Sumado al pedido de que se impulse y apruebe la ley de aborto seguro legal y gratuito, los alumnos consultados en varios colegios reclamaron la implementación de la educación sexual integral en las escuelas.

“Quizás nosotres en la toma tenemos más acceso a la información, pero sabemos y conocemos la realidad de muches compañeres que terminan tejiendo preservativos de lana, como nos contaba una compañera de Villa Lugano, porque no tienen acceso a educación sexual integral”, dijo Gonzalo Cardone Serrano, de 17 años, presidente del centro de estudiantes del Pellegrini. La denominación terminada en “e” busca ser una opción neutral que no discrimina sexos.

En esa institución, los alumnos preveían un “martes verde”: una jornada de concientización sobre el aborto y participar de la vigilia que se hará en el Congreso desde la medianoche del martes (a ello acudirán solo las alumnas mujeres, ya que los varones quedarán custodiando la toma en el colegio).

Para Julia Segre Maturano, de 16 años y vocal del centro de estudiantes del Pellegrini, en una instancia en que los votos están muy justos en el Congreso, la votación va a depender en gran parte de cómo se exprese la sociedad. Y agregó: “Hay mucha presión para que los diputados voten en contra, y es nuestro lugar hacer lo que nosotros podemos”.

“Necesitamos una ley de educación sexual científica y laica que no se amolde a cada colegio y se aplique por igual en todas las escuelas secundarias del país, porque en un colegio católico te dicen que el sexo es amor romántico y solo sirve para procrear: se desinforma mucho a la gente”, afirmó Zoe, de 17 años, y estudiante del Normal 6, tomado desde hoy.

La toma se resolvió a partir de las 18 horas y en diálogo con la rectora, para no perjudicar al resto de la escuela. “Siempre intentamos dejar todo en condiciones óptimas porque necesitamos luchar, no arruinar lo que ya tenemos construido”, dijo la alumna.

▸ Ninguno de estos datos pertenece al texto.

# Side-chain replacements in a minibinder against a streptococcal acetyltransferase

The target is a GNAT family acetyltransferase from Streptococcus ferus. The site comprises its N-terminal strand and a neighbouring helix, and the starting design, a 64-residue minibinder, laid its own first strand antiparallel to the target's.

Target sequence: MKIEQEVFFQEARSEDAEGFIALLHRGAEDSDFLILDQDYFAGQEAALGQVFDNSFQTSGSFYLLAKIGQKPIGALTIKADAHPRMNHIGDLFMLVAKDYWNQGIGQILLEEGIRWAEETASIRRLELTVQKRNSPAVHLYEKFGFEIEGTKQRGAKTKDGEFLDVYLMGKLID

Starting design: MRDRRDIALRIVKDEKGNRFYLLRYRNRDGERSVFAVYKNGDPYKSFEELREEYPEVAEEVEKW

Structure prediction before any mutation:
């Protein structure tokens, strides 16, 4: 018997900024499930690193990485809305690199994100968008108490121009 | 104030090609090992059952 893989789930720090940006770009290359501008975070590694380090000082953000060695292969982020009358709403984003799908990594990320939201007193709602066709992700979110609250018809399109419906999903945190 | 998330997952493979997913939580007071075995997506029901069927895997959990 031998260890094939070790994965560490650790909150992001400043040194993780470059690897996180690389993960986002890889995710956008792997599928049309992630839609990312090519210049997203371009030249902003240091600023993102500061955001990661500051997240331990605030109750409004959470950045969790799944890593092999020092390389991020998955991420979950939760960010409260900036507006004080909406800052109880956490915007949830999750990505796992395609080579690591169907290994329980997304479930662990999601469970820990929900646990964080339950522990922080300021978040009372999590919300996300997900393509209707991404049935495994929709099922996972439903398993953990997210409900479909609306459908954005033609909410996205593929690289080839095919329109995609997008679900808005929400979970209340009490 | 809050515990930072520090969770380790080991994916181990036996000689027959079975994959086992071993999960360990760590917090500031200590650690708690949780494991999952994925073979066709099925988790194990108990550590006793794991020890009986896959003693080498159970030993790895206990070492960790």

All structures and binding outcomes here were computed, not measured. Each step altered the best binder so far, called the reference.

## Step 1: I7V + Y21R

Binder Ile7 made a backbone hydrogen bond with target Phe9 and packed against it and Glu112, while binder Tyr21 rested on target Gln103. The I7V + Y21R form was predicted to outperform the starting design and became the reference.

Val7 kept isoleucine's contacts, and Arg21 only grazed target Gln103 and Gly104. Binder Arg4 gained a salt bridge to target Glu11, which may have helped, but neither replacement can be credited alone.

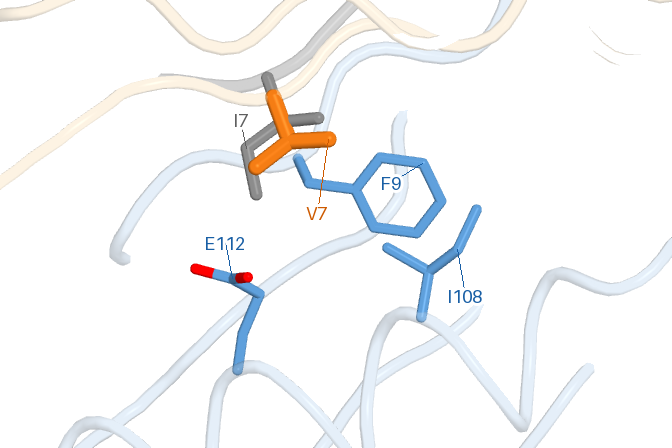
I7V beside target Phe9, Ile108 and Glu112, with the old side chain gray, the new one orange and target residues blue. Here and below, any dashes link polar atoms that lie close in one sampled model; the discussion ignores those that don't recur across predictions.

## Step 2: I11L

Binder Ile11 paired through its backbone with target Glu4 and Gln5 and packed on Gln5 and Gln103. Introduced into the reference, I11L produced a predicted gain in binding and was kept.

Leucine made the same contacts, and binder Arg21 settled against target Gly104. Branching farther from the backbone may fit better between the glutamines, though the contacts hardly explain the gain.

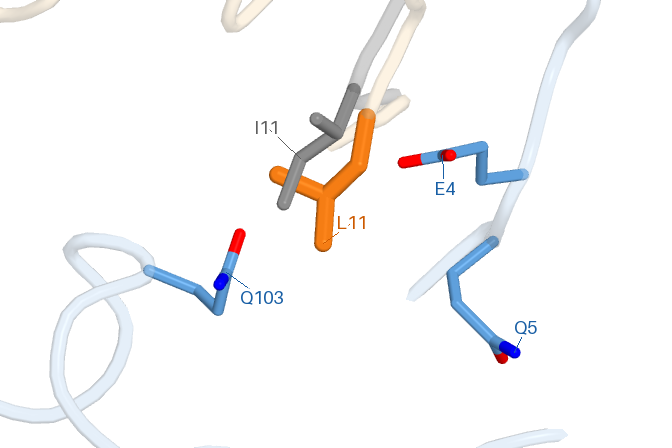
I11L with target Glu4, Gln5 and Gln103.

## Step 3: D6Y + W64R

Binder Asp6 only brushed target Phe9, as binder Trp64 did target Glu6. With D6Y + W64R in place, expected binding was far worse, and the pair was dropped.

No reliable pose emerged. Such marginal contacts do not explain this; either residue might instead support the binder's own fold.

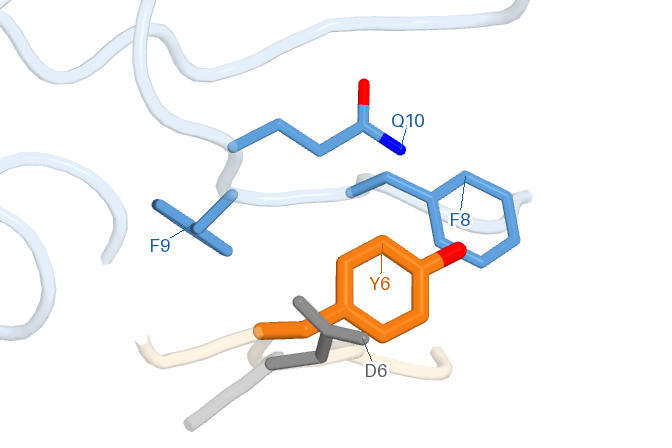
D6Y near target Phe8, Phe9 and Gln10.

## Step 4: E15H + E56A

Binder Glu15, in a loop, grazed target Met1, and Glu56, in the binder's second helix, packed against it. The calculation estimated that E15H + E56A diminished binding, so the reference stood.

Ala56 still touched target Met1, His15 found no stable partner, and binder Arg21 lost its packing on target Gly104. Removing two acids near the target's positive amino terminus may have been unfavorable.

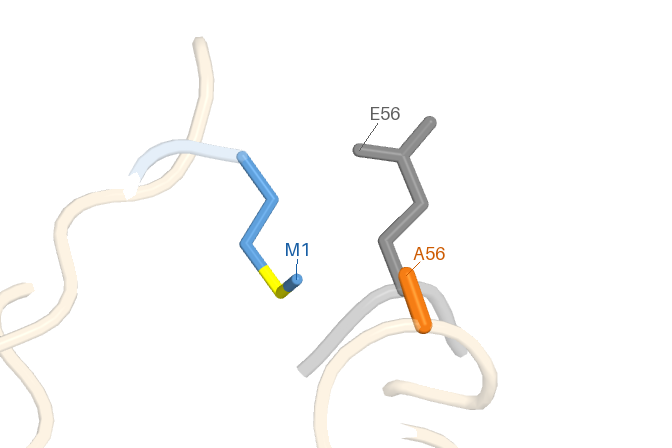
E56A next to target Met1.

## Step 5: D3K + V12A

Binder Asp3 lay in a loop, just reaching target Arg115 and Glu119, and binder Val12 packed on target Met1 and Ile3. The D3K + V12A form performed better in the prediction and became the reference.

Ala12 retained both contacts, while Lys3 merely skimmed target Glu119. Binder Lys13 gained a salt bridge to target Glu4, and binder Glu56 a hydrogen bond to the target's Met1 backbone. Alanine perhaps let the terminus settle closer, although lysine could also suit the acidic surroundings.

“Tratamos de mantener vínculos respetuosos”, explicó Lidia Roccella, rectora de la escuela. Y explicó que los alumnos votaron con sobre cerrado y que acordaron que la toma de la educación media no iba a perjudicar al resto de alumnos de primaria y jardín que acuden al establecimiento. Roccella admitió que preferiría ver a sus alumnos en el aula, pero confía que al igual que en las tomas del año pasado, no habrá ningún tipo de desborde.

“Reclamamos educación sexual para no llegar al punto de estar embarazada sin realmente quererlo y tener que abortar”, explicó Marina, de 17 años y alumna del Normal 7, que hoy decidió hacer jornadas de pernocte en el colegio del miércoles al jueves y marcha al congreso. Y agregó : “Yo en lo personal no estoy a favor del aborto, pero sí a favor de la legalización, porque es algo que pasa y no lo puedo negar”. En el normal 7 la semana pasada los alumnos habían votado si asistían como institución a la marcha provida o a la de la legalización del miércoles. Ganó esta última.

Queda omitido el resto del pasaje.